Michigan becoming the nation’s 24th right to work state in 2012 appeared to pose a challenge to major industrial private sector unions like United Auto Workers. But it’s also posed a major challenge to public sector unions in the Wolverine State — or rather, a scheme to reclassify as “public employees” a group of people who aren’t even directly employed by the state.
The group in question is home health care workers who receive state assistance. How were they reclassified as state “employees”? The Washington Examiner‘s Sean Higgins explains:
In 2005, then-Gov. Jennifer Granholm, a Democrat, created the Michigan Quality Community Care Council — commonly referred to as “MQC3” — ostensibly for the purpose of keeping tracking track of program’s 45,000 participants. However the entity also made it legally possible for the state to claim the participants were actually employees and therefore eligible for collective bargaining.
The following year, Granholm signed a collective bargaining contract with SEIU Healthcare Michigan, after a mail-in ballot in which only 20 percent of the program participants voted. It is not clear how many in the program even knew an election was going on or what the ballot represented.
In short, a union-friendly administration created a state body to pose as the “employer” of home care workers receiving state assistance, and then conducted a stealth organizing campaign by mail. (A similar effort in Connecticut led CEI to partner with the Connecticut-based Yankee Institute to conduct our own mail campaign informing Connecticut home care workers that if they wanted to avoid unionization, they had to return the cards stating so.)
Unsurprisingly, many home care workers in Michigan were unhappy about having their assistance payments suddenly reduced because of dues payments to which they never consented. So when they could finally exit, they did. As a result, SEIU Healthcare Michigan’s membership dropped from 55,000 in 2012 to under 11,000 the next year.
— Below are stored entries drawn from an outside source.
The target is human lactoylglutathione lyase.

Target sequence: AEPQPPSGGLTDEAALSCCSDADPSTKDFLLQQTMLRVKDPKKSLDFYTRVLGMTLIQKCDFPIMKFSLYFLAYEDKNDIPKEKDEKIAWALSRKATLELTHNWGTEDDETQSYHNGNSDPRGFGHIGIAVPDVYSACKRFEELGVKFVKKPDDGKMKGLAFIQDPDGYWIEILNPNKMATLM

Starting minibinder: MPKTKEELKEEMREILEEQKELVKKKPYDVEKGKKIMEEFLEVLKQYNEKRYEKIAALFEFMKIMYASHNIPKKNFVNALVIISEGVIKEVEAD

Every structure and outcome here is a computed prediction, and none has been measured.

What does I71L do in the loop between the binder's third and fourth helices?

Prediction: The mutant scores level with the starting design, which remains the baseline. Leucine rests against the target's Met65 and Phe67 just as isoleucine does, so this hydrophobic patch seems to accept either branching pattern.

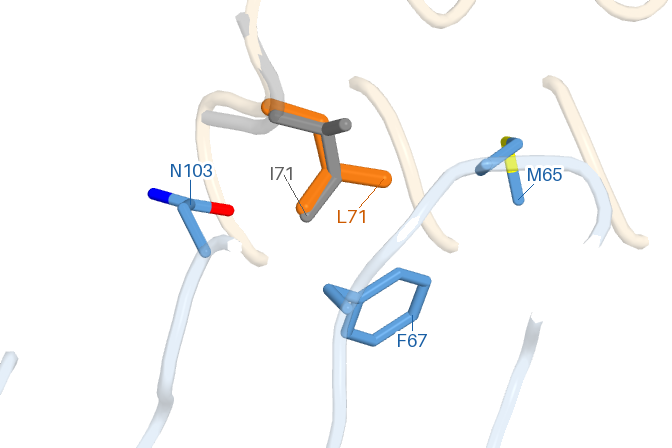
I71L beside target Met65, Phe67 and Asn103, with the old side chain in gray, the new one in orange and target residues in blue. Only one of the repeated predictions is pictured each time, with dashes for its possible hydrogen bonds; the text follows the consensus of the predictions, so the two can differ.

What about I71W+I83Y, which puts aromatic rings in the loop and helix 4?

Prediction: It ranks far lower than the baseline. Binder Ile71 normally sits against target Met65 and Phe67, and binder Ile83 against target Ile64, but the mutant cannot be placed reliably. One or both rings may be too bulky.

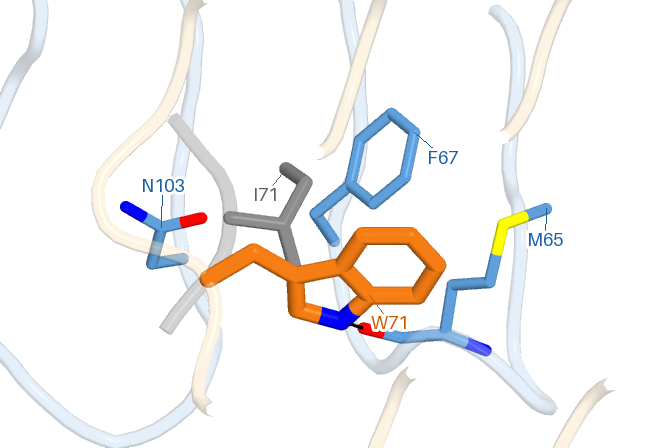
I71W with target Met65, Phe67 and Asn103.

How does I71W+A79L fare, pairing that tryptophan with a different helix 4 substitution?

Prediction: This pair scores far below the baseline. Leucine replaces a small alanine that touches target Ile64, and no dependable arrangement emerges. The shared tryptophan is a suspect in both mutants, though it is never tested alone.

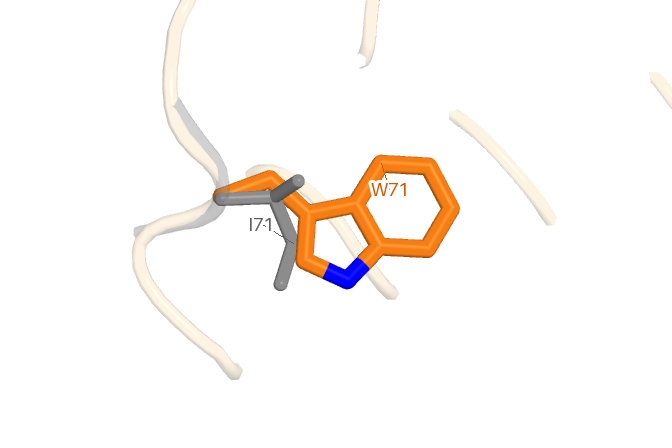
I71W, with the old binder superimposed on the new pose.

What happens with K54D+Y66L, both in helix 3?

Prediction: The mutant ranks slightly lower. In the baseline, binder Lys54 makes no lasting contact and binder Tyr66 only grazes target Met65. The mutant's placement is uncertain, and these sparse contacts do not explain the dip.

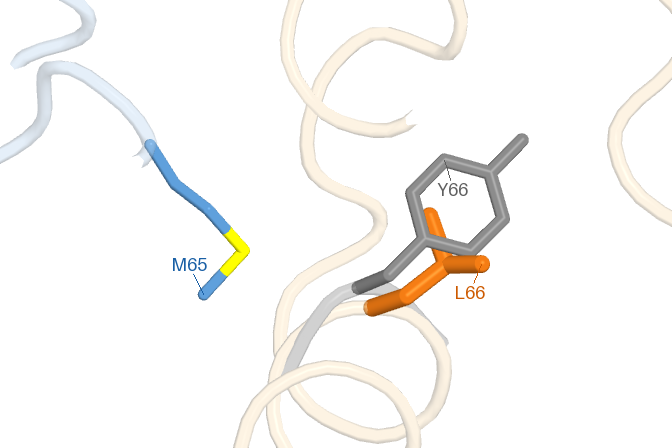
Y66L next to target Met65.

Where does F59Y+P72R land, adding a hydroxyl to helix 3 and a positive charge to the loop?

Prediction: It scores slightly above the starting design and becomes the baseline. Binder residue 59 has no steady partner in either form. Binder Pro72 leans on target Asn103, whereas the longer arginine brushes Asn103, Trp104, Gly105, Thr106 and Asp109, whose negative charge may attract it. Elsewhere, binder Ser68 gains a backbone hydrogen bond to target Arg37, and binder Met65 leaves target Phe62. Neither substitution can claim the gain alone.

Michigan isn’t the only state where government employee unions have tried to expand the definition of “public employee” to include service providers who receive state assistance. In fact, it’s part of a wider effort, as my co-authors and I note in a 2009 Cato Institute study on public sector unions:
[S]ome unions are trying to expand the definition of “public” by trying to organize government contractors. Washington state provides a good example of this. There, the trend began in 2001, when voters approved a ballot measure, Initiative 775, to allow independent long-term health care providers to unionize and bargain collectively over hours, compensation, and working conditions. Then in 2007, Washington state authorized collective bargaining for adult-home-care providers who receive Medicaid and other state aid. Stretching the definition of “public employee” to any home-care provider who may contract with the state can give a public employee union a foothold in the private sector. Further, under such an arrangement,union fees can be deducted from state compensation checks before the recipients ever see them, so the care providers never miss money they never see.
Fortunately, however, many have noticed, including Pamela Harris, an Illinois resident taking care of her developmentally disabled son, whose legal challenge to a similar scheme in Illinois has reached the U.S. Supreme Court. Last January, the Court heard oral arguments in Harris v. Quinn. A decision is expected in June.